In SQL, transactions allow grouping several operations (insert/update/delete) into a single atomic unit of work that can either be completely applied or rolled back. The lifecycle of a transaction is built on commands:

  • BEGIN or START TRANSACTION — start of the transaction;
  • COMMIT — commit the changes;
  • ROLLBACK — roll back all changes within the transaction.

SQL supports transaction isolation levels (Read Uncommitted, Read Committed, Repeatable Read, Serializable), which determine the visibility of data between parallel transactions and protect against issues like "dirty reads" or "phantom rows".

To ensure data integrity, it's necessary to carefully:

  • Choose the isolation level (for example, for banking applications — most likely, Serializable).
  • Explicitly manage transactions, especially where one entity is edited concurrently (for example, SELECT ... FOR UPDATE).

Example in PostgreSQL:

BEGIN;

-- Get and lock the product row
SELECT * FROM inventory WHERE id = 1 FOR UPDATE;

UPDATE inventory SET quantity = quantity - 1 WHERE id = 1;

COMMIT;

Trick Question

What is the default isolation level set in popular DBMS (PostgreSQL, MySQL) and how does it differ from SERIALIZABLE?

Answer:
In PostgreSQL, the default level is Read Committed — in this level, the transaction sees only committed data at the time of the request, but "non-repeatable reads" are possible.
In MySQL (InnoDB) — Repeatable Read.

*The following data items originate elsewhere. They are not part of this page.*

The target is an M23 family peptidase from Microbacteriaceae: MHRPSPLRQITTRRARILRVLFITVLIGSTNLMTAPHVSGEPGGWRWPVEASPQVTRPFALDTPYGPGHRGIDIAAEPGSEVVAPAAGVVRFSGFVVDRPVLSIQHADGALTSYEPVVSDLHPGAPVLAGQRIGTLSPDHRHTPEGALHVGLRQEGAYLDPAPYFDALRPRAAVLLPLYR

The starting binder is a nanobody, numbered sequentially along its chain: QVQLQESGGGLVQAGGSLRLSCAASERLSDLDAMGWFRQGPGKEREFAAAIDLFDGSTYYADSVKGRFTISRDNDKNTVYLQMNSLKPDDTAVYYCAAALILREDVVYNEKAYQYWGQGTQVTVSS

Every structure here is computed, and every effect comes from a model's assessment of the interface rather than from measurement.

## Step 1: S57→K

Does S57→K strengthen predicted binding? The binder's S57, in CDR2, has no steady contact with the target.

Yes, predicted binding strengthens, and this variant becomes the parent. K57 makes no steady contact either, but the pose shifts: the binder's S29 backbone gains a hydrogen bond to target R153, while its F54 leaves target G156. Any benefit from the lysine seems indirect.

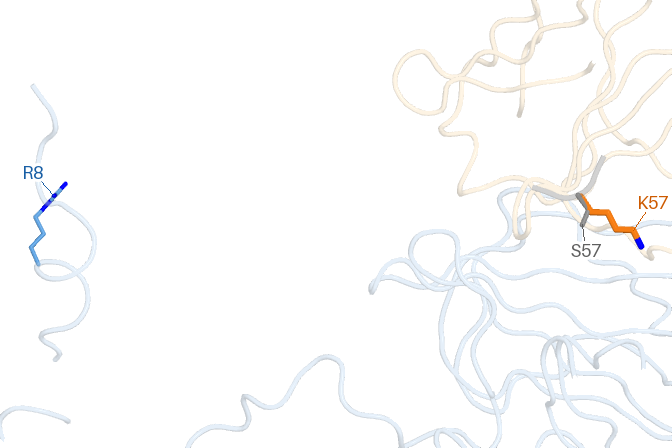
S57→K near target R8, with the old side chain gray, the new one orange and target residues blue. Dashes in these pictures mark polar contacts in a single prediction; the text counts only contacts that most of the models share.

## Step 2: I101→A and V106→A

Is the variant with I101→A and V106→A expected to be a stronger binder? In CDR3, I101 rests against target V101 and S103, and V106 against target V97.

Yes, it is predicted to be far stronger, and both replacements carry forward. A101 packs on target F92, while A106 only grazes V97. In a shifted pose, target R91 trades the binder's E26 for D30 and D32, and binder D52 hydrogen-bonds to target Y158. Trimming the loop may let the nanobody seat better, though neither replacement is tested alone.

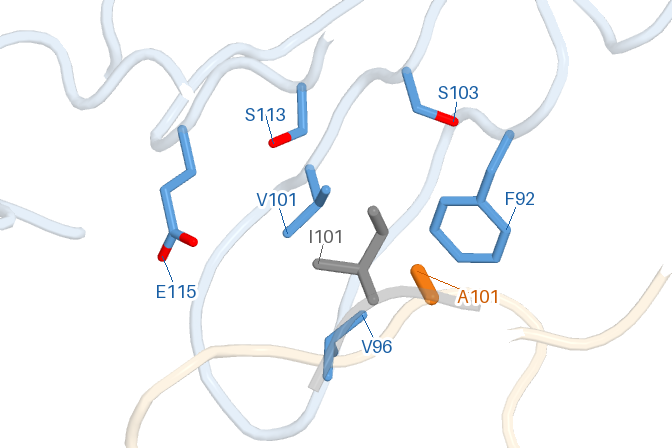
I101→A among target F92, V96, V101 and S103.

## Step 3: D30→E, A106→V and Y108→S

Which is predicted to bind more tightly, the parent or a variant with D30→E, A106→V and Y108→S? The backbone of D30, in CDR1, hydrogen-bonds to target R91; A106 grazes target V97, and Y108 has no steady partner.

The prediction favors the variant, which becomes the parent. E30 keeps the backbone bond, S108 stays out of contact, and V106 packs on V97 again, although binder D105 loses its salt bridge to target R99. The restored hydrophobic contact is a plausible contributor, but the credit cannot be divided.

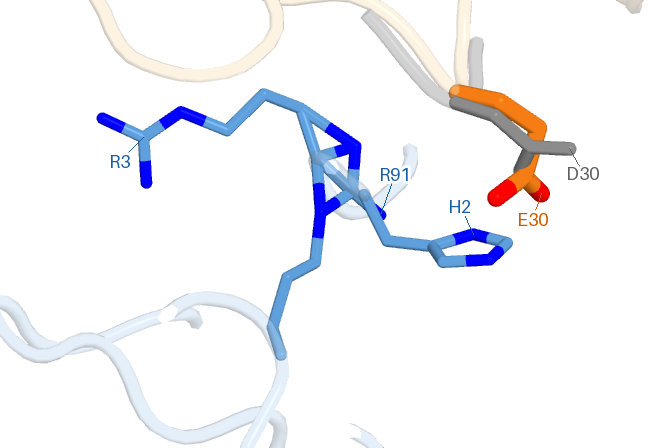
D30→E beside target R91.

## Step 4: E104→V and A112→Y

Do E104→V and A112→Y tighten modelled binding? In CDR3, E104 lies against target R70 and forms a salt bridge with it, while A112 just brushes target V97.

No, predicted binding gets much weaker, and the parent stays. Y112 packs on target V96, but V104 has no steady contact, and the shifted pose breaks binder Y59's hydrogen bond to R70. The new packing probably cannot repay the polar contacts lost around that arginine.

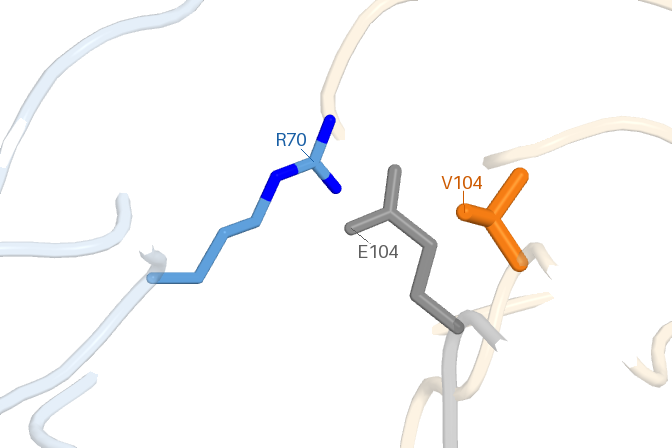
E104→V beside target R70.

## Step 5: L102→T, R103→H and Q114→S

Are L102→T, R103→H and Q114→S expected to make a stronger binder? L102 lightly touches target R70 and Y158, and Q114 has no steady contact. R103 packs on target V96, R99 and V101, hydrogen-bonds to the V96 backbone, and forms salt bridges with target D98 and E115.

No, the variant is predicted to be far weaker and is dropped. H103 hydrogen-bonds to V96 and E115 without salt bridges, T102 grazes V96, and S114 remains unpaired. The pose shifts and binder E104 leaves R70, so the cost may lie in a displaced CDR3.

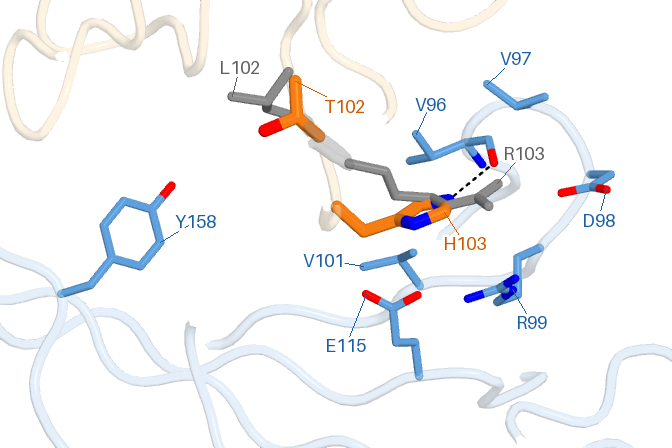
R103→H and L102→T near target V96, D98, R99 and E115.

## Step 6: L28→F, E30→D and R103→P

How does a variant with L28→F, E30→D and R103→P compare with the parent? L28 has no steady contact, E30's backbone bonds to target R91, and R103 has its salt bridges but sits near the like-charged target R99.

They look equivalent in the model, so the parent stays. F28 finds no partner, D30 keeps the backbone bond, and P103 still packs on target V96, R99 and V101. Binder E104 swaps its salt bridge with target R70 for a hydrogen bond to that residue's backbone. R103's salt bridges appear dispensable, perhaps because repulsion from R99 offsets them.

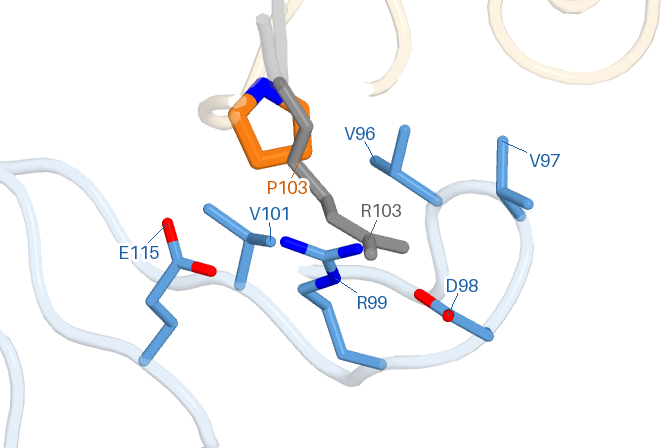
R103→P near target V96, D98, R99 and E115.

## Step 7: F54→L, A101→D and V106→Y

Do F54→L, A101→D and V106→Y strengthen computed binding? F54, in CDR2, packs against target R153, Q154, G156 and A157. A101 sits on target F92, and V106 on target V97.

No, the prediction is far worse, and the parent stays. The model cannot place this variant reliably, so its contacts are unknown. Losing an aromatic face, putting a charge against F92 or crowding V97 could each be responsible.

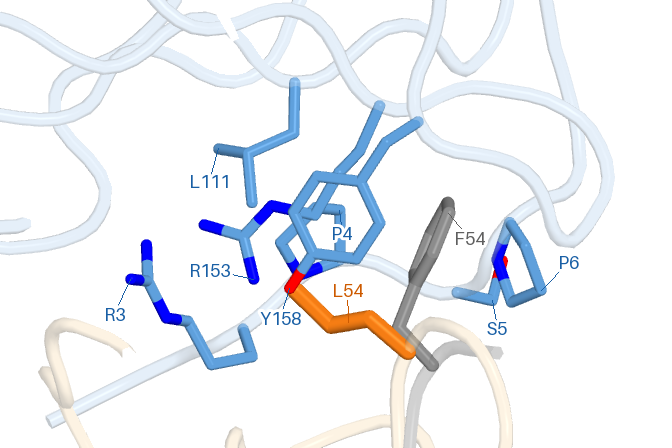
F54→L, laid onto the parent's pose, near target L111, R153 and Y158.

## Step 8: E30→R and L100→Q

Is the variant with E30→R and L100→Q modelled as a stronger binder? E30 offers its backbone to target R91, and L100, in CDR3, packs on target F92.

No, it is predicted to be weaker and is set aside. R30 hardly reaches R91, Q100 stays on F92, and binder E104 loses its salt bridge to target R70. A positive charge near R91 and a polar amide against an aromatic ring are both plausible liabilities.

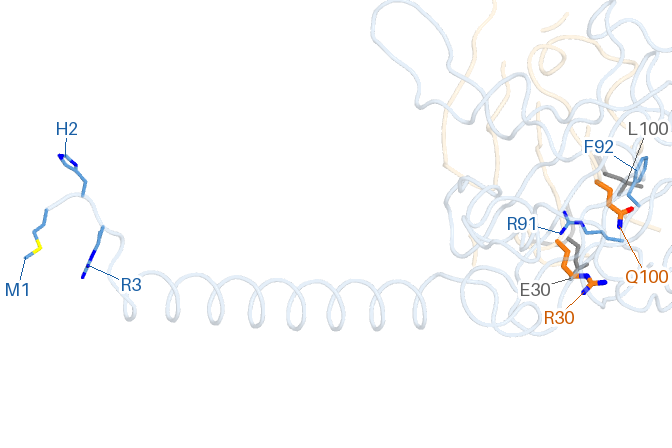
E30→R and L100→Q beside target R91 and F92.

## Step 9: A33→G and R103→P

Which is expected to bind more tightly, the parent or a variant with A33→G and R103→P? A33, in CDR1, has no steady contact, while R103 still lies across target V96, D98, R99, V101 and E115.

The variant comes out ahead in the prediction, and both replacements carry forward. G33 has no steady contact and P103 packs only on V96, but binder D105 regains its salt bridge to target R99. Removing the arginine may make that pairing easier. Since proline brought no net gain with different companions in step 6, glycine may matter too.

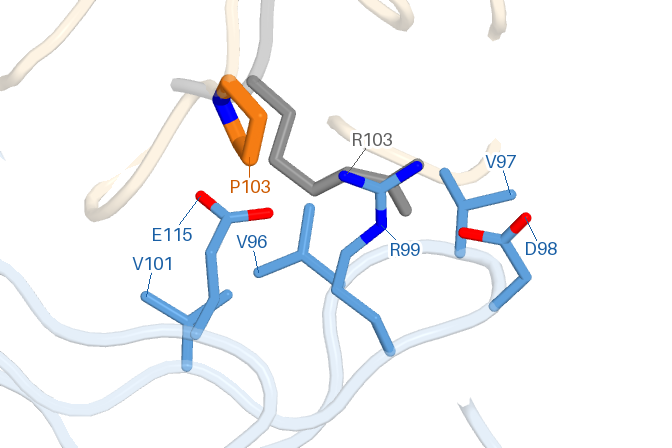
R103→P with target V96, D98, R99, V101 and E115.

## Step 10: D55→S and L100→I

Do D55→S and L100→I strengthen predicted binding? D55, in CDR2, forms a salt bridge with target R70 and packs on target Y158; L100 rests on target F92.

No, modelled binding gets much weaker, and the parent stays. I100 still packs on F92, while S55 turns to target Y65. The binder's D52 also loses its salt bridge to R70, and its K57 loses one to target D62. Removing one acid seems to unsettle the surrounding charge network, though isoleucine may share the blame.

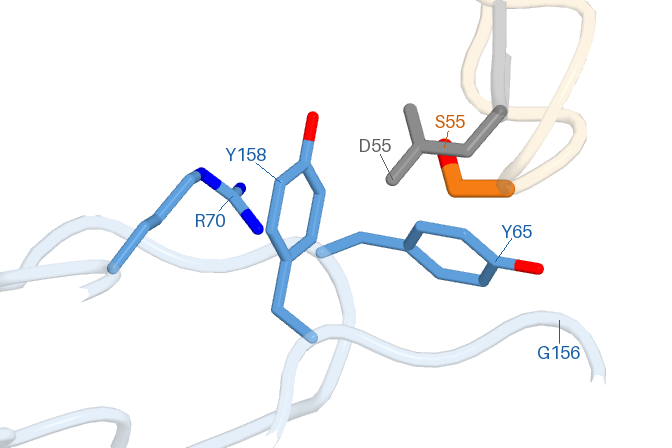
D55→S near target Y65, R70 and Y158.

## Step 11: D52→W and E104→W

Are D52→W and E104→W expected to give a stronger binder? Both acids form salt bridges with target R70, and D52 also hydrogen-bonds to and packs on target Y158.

The difference from Serializable is that only the latter completely prevents any phantom or concurrent modifications, but works significantly slower due to global locks.

Example:

-- In Repeatable Read SELECT may return the same rows, while in Read Committed — new rows may appear between two SELECTs within the transaction.

History

In a large financial system, during mass transfers between accounts at a low isolation level (Read Committed), situations periodically arose where the same balance was used simultaneously by multiple transactions. This led to double spending (race condition). After switching to Serializable and proper lock management, the issue was resolved.

History

In e-commerce, a transaction with UPDATE product SET stock = stock - 1 without wrapping it in a transaction led to selling more products than available in stock. The problem was identified only with a large number of competing orders. The solution was to use transactions and row locking via SELECT ... FOR UPDATE.

History

In a logistics system, one table was frequently updated without an explicit commit. In case of failures, some data was lost due to autocommit or incorrect rollback. The result was the loss of records and costly auditing.